(EXERCISE PROMPT):
If a line in the data contains "beside", copy it out.

(Entries taken from a collection):
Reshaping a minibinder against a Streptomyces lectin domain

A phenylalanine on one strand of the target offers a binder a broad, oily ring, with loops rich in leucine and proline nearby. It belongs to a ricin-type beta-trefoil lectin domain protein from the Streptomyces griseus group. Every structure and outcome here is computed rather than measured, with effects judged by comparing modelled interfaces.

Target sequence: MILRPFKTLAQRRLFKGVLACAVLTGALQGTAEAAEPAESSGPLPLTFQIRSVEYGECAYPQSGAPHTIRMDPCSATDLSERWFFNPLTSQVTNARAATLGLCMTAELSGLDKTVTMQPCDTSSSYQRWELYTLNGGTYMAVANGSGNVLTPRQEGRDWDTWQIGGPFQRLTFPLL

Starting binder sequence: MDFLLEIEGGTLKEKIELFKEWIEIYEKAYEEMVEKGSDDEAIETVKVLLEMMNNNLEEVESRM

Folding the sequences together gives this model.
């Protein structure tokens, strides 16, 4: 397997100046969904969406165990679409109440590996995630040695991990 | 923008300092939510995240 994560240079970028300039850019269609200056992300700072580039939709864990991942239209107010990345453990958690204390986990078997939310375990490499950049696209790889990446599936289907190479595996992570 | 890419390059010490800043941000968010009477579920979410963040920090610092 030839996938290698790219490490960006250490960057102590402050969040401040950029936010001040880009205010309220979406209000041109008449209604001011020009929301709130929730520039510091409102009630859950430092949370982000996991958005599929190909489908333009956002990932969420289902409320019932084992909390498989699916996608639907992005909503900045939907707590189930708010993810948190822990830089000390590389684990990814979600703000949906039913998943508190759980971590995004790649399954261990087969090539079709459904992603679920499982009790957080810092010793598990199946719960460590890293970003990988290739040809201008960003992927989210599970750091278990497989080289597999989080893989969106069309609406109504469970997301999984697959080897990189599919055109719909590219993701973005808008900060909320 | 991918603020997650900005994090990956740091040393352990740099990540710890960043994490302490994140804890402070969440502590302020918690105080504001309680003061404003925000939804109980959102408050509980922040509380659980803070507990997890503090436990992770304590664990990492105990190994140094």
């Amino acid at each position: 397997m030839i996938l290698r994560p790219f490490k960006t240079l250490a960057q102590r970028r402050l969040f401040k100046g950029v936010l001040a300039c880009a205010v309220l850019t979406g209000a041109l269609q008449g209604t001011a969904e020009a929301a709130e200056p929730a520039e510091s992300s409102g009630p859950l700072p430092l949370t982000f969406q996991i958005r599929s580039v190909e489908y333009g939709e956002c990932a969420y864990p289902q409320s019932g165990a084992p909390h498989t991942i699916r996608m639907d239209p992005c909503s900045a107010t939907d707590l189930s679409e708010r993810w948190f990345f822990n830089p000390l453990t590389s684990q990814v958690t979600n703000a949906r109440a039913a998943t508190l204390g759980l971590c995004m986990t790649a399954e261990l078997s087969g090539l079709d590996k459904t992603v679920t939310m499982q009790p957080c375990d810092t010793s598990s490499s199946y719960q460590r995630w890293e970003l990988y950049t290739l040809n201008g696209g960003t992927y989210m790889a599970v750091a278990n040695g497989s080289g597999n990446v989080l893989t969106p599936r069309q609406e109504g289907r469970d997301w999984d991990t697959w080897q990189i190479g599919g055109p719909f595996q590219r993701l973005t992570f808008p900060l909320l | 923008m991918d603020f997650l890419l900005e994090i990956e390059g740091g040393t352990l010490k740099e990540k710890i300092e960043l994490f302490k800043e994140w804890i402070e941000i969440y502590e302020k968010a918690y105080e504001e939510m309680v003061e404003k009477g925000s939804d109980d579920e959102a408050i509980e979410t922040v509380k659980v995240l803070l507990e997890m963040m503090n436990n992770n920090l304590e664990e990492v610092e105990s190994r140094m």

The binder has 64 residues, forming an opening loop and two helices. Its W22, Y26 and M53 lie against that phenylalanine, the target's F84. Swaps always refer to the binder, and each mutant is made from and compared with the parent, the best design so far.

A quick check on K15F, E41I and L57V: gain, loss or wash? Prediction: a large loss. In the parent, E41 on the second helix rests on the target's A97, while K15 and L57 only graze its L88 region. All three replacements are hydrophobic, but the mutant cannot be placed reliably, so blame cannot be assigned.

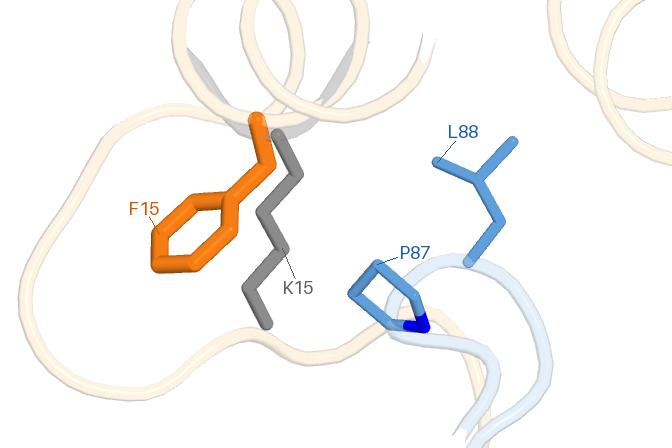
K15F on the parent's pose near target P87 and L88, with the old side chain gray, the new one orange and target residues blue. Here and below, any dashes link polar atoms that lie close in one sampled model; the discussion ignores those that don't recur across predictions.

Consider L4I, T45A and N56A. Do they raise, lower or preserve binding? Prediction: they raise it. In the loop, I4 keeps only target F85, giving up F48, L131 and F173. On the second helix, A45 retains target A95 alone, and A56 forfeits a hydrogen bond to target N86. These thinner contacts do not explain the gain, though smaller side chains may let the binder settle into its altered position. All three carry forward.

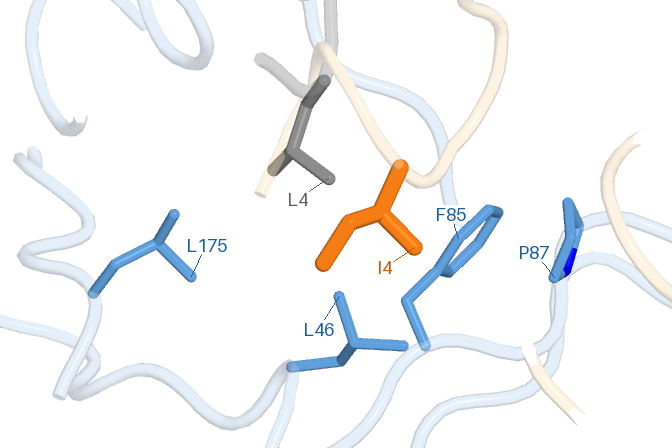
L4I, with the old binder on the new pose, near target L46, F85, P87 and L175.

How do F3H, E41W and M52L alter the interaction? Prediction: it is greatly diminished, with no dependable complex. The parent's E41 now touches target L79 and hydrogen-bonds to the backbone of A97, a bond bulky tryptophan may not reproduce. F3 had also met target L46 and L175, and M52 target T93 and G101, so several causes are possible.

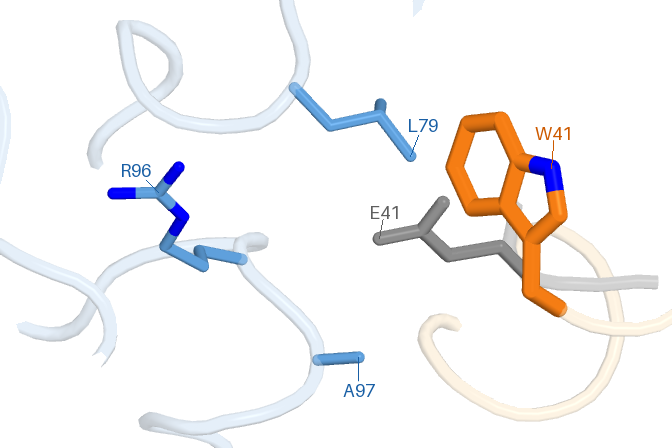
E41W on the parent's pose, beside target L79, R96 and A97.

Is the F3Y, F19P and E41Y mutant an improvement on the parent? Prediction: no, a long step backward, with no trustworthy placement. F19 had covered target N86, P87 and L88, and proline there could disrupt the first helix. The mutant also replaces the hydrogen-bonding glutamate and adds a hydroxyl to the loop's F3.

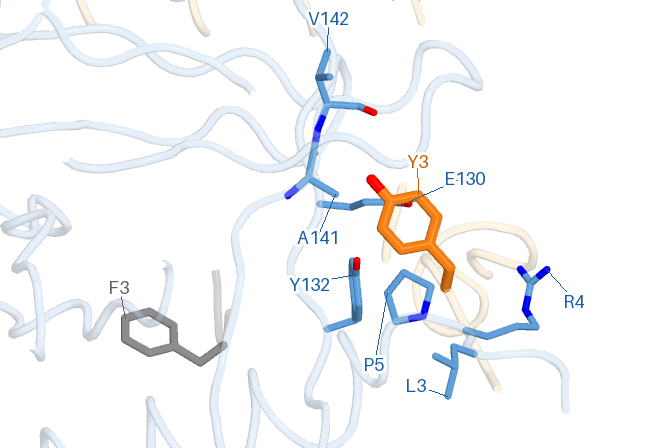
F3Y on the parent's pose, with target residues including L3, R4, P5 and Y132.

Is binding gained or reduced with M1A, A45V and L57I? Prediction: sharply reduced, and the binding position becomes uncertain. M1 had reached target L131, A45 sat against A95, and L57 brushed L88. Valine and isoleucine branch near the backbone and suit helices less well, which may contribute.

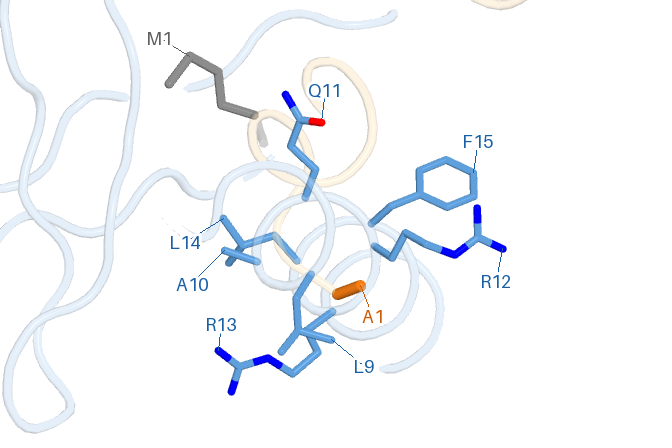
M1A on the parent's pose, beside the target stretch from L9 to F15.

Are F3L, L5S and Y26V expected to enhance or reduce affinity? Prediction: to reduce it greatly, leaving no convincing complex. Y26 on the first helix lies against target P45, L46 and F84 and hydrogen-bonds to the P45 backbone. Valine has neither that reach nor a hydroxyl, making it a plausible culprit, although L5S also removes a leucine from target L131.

(WRITTEN SOLUTION):
E41W on the parent's pose, beside target L79, R96 and A97.
M1A on the parent's pose, beside the target stretch from L9 to F15.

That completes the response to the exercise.